Why Executive Assistants need it more than ever

Authencity is key for Executive Assistants in an AI-driven world. Executives don't want a flawless automaton. They want someone who understands the unspoken context, who can read the room, who knows when to push back and when to step in. They want someone real.

The world of work has transformed beyond recognition. We sit before screens for hours, our colleagues reduced to pixelated faces in rectangles. AI tools draft our emails, schedule our meetings and predict our needs before we’ve articulated them.

For Executive Assistants, this shift presents an existential question: in a world where technology can mimic so much of what we do, what makes us irreplaceable?

The answer lies in something no algorithm can replicate: authentic human connection.

I’ve spent years working with content design and tone of voice, watching organisations struggle with this very question.

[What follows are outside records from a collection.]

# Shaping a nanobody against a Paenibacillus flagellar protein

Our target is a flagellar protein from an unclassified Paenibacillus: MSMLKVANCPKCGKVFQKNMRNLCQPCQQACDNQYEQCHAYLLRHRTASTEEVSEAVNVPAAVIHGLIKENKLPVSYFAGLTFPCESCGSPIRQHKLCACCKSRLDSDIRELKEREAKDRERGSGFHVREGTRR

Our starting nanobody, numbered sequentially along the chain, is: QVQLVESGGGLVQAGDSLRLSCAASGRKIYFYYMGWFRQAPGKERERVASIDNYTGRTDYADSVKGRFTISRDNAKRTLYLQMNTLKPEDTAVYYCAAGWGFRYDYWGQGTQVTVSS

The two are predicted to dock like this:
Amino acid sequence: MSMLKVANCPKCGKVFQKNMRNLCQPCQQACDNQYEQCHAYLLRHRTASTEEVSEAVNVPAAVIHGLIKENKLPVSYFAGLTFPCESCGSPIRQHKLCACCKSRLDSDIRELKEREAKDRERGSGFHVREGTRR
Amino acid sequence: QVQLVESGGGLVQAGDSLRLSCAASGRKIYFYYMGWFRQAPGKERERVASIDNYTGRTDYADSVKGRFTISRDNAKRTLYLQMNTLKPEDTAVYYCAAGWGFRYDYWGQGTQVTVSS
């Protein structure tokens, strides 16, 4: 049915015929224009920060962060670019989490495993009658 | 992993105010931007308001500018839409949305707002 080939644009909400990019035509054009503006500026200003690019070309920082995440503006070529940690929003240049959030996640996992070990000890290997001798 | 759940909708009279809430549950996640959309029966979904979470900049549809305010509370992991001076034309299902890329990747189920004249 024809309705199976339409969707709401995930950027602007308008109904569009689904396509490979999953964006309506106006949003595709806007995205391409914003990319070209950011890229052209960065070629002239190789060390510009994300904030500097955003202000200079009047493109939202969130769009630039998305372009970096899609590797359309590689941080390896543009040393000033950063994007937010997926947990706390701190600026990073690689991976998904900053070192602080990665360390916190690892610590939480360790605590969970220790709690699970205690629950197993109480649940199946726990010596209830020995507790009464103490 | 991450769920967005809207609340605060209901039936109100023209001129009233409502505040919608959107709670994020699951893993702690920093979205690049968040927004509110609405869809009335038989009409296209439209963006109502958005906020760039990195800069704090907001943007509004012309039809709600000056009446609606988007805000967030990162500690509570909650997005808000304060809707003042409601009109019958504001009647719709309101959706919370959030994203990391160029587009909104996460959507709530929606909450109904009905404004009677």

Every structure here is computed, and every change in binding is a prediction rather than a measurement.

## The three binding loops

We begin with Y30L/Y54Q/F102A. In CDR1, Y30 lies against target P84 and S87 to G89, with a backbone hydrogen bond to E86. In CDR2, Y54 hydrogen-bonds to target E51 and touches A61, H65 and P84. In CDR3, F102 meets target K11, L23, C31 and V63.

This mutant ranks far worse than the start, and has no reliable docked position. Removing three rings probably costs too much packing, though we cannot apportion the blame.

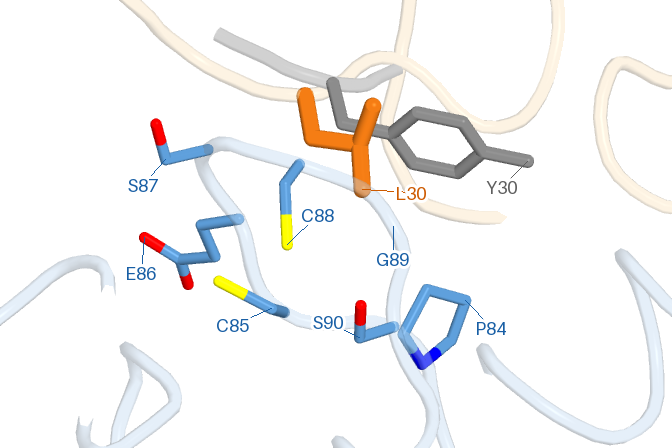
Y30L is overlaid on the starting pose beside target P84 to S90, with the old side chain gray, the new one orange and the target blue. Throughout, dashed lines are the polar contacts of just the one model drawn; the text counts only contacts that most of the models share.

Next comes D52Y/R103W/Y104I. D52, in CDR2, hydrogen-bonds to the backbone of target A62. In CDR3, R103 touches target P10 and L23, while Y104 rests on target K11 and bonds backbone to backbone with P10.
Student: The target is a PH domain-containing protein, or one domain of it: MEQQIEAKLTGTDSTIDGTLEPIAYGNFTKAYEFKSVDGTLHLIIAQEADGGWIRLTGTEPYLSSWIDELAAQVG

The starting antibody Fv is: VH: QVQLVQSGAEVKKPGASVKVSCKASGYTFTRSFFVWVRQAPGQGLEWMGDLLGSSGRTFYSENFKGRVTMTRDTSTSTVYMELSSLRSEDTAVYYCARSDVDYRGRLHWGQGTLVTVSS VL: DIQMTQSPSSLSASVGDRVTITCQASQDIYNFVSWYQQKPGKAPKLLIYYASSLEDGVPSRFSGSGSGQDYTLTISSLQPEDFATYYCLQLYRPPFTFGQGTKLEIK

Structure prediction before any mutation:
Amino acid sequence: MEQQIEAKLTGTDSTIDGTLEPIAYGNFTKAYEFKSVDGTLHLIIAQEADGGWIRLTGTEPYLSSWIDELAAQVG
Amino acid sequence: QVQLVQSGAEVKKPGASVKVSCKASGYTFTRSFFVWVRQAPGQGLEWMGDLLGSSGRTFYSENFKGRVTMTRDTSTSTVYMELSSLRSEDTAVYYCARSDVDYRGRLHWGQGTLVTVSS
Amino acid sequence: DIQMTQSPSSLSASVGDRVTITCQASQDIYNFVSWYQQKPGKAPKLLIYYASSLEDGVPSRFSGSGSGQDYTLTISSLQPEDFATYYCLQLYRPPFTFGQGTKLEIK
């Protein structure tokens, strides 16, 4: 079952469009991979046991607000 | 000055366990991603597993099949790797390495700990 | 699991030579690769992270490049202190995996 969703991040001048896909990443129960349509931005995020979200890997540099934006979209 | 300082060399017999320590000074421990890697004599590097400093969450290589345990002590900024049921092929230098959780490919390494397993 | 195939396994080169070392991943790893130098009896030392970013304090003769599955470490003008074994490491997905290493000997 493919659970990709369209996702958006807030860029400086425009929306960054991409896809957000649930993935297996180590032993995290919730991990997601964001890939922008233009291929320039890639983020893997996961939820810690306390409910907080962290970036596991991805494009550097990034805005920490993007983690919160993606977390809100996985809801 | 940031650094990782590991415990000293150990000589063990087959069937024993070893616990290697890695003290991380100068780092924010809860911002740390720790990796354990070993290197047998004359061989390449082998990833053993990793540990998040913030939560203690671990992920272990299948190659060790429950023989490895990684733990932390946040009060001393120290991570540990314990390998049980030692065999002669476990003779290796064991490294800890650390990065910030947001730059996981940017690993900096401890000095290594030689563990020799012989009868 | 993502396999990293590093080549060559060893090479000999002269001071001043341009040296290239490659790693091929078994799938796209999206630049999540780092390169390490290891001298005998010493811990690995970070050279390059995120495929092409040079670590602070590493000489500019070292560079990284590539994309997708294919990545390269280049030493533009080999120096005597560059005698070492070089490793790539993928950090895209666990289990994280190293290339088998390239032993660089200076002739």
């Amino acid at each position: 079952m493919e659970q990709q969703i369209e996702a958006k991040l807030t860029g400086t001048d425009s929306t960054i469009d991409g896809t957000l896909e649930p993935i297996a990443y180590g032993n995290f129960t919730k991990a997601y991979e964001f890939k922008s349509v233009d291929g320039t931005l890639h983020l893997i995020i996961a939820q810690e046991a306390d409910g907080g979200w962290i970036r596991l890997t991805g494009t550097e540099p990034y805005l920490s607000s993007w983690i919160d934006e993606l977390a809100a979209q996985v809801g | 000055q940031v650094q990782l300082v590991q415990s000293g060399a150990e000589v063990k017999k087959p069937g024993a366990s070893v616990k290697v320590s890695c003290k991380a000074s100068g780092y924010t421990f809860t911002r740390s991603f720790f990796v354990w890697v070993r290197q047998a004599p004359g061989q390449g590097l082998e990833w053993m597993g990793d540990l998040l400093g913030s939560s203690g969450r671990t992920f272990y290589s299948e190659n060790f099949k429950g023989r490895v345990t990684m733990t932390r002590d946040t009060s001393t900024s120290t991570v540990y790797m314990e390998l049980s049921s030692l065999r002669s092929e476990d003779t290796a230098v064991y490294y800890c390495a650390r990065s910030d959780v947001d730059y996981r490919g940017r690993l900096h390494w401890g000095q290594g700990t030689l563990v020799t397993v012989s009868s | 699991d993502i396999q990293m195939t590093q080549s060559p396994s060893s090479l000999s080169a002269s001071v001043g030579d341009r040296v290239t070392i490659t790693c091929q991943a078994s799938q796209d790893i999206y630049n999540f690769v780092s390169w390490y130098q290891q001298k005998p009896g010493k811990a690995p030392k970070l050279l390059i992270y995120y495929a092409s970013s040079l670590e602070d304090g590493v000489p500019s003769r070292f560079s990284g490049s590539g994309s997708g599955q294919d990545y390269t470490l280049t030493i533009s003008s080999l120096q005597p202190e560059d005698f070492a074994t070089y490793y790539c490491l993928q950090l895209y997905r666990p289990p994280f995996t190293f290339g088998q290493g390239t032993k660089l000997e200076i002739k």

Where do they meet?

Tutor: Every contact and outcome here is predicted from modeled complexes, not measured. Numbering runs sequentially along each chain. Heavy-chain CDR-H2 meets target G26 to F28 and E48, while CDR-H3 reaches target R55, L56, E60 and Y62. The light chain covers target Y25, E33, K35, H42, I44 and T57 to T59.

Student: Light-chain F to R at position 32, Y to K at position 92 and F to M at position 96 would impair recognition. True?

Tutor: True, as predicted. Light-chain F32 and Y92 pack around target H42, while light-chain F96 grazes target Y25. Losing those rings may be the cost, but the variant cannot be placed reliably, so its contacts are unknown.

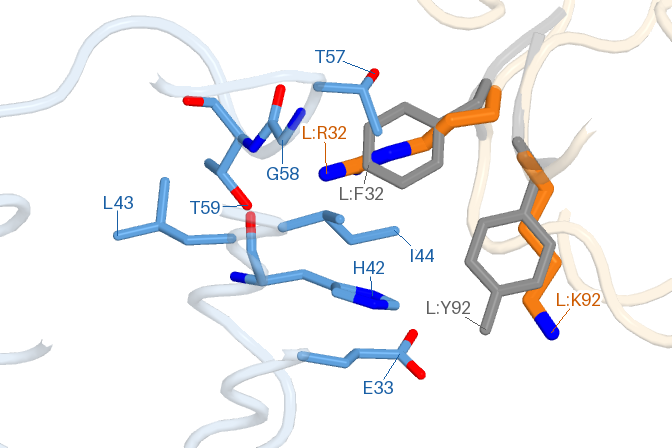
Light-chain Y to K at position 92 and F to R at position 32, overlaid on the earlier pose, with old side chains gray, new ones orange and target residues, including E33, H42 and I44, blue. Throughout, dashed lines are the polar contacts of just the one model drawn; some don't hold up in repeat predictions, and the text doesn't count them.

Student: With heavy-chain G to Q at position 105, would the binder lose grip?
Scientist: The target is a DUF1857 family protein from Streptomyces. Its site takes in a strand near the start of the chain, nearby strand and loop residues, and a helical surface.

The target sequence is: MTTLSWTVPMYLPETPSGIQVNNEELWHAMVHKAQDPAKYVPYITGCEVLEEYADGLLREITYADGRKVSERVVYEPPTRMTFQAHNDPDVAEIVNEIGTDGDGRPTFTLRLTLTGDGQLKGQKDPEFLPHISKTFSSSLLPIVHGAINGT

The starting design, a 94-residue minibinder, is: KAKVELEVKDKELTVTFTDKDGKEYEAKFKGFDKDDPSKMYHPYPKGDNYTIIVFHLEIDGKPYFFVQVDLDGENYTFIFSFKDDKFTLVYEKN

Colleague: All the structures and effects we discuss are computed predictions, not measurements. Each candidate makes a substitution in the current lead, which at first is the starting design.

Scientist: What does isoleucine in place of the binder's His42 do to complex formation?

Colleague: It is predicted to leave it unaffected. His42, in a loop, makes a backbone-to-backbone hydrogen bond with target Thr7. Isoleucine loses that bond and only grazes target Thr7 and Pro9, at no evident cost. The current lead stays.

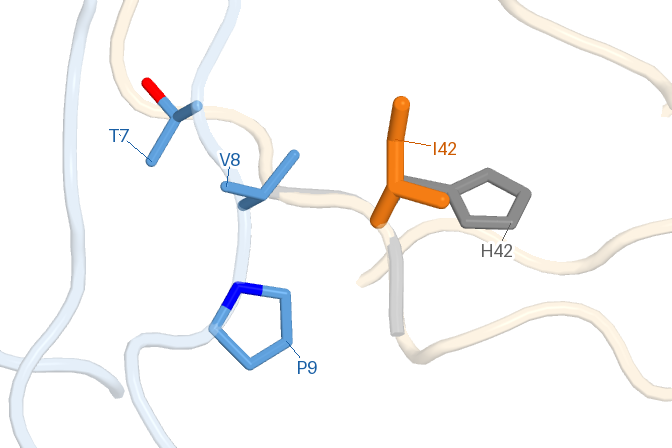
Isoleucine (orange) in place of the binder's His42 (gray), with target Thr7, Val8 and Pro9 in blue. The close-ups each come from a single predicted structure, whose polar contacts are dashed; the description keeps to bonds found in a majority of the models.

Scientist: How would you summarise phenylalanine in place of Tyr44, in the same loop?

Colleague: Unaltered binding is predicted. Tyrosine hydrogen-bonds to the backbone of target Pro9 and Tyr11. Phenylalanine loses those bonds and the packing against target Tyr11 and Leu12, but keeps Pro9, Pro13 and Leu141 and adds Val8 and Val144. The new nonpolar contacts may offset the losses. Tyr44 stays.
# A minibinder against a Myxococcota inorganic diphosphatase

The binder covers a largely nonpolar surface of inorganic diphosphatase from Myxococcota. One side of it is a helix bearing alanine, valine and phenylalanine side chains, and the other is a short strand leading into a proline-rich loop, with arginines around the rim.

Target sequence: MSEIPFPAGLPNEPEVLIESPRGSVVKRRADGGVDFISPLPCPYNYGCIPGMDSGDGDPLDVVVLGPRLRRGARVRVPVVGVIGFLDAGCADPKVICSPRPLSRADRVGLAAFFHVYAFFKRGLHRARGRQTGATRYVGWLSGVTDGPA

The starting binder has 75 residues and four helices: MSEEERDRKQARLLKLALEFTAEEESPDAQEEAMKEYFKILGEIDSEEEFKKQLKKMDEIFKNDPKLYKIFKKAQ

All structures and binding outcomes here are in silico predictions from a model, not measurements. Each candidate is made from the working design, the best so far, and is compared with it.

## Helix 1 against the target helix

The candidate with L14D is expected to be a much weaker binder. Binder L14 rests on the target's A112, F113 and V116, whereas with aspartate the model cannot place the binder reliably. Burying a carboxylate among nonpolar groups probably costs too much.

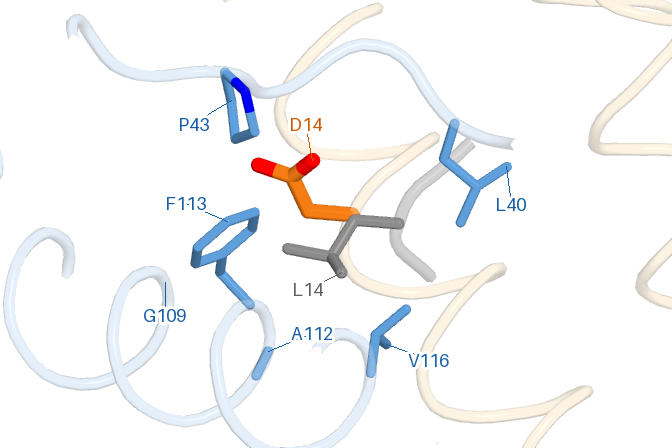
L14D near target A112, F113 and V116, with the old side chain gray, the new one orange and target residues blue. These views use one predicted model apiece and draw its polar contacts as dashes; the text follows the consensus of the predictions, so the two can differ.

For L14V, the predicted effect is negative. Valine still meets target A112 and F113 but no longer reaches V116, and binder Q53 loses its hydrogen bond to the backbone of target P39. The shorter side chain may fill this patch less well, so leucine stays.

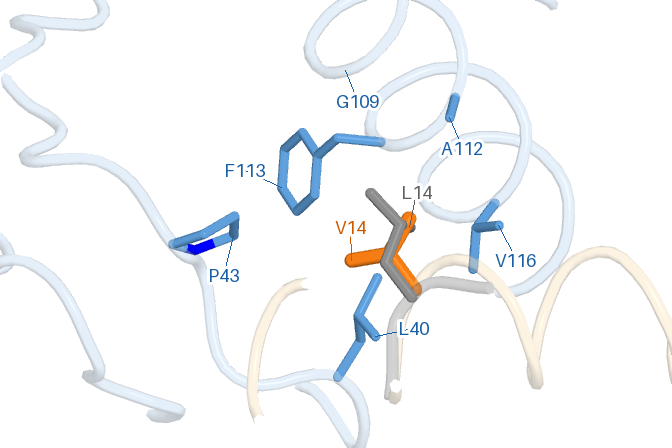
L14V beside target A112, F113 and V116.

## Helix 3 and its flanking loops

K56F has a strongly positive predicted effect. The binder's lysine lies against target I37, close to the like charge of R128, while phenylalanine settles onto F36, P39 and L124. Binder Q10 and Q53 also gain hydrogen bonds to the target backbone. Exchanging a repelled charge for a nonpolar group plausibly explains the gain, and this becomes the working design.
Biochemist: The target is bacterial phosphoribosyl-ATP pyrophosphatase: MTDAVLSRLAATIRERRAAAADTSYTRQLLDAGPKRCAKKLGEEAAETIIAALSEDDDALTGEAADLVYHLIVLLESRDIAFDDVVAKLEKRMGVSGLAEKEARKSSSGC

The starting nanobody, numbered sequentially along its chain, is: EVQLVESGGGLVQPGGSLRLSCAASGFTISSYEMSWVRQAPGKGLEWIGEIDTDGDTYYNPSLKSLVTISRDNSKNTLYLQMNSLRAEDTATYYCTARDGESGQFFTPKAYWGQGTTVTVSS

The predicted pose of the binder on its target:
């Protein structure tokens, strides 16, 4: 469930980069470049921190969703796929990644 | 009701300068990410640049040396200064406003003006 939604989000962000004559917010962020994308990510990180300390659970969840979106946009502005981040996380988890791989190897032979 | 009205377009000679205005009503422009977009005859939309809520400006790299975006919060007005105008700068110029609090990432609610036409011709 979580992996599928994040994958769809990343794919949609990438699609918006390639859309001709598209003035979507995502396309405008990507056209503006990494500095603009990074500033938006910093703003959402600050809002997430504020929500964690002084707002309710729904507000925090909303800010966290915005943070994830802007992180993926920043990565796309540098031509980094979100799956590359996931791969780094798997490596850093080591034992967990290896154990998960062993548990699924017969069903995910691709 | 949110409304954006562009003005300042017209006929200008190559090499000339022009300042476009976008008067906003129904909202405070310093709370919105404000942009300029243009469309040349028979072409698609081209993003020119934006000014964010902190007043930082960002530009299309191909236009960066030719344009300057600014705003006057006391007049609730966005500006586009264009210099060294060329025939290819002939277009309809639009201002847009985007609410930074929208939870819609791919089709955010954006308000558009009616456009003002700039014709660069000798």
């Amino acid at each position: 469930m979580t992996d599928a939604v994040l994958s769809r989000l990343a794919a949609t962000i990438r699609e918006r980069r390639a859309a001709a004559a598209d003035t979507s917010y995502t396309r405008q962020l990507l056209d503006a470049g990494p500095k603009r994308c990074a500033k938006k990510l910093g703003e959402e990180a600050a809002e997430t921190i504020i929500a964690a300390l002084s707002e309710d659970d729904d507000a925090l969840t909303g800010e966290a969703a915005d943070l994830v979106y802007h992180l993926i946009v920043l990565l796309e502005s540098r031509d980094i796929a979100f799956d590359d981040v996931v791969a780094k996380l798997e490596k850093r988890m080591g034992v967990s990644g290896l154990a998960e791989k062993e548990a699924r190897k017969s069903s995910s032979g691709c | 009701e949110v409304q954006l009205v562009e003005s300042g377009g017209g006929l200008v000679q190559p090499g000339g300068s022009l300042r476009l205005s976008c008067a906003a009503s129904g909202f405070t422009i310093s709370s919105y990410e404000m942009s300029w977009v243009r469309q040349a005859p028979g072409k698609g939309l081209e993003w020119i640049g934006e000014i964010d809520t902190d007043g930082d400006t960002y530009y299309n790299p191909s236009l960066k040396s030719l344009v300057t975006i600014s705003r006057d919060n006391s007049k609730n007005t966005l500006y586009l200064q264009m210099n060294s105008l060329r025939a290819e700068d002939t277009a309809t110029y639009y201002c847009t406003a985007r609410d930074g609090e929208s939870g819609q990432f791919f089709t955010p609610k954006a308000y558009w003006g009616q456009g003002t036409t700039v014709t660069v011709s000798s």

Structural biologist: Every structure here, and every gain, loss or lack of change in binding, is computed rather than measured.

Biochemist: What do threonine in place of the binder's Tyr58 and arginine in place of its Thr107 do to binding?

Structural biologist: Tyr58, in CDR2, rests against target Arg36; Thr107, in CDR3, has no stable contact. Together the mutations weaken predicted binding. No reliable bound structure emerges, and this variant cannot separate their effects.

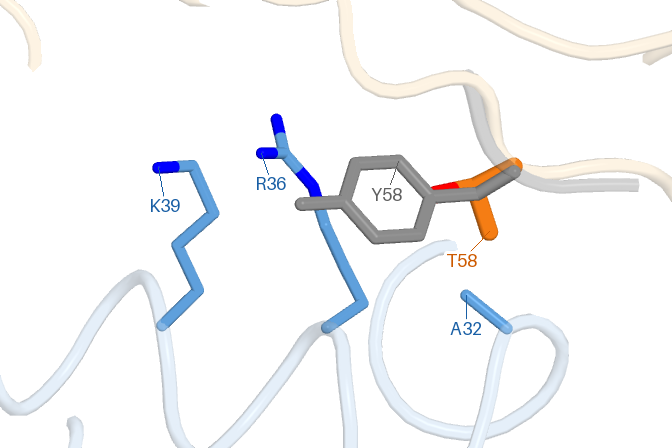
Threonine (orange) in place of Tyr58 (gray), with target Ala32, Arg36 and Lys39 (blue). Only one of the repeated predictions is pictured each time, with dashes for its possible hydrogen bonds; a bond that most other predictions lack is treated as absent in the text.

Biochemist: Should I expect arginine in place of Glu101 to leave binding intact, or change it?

How do you maintain humanity when technology mediates nearly every interaction? The parallels with the Executive Assistant profession are striking and worth exploring.

The false promise of perfection

AI promises efficiency, consistency and error-free communication. It will draft your correspondence without typos, schedule your meetings without calendar conflicts and track your deliverables without forgetting a single detail.

Yet there’s something utterly exhausting about perfection. Something that makes us distrust it.

I learned this lesson when developing content for Cancer Research UK‘s massive website, which is a source of reliable information for millions of people each month.

Initially, we aimed for clinical precision in every line. After all, lives potentially hung in the balance.

But user research revealed something surprising: readers found overly polished content less trustworthy. They wanted to feel a human voice speaking to them during perhaps the most frightening time of their lives.

The same happened when I wrote the national drink spiking advice and information service for Police.UK, the website used by 82% of police forces in England and Wales. Victim support organisations praised it for having an “exactly right” authentic tone of voice. 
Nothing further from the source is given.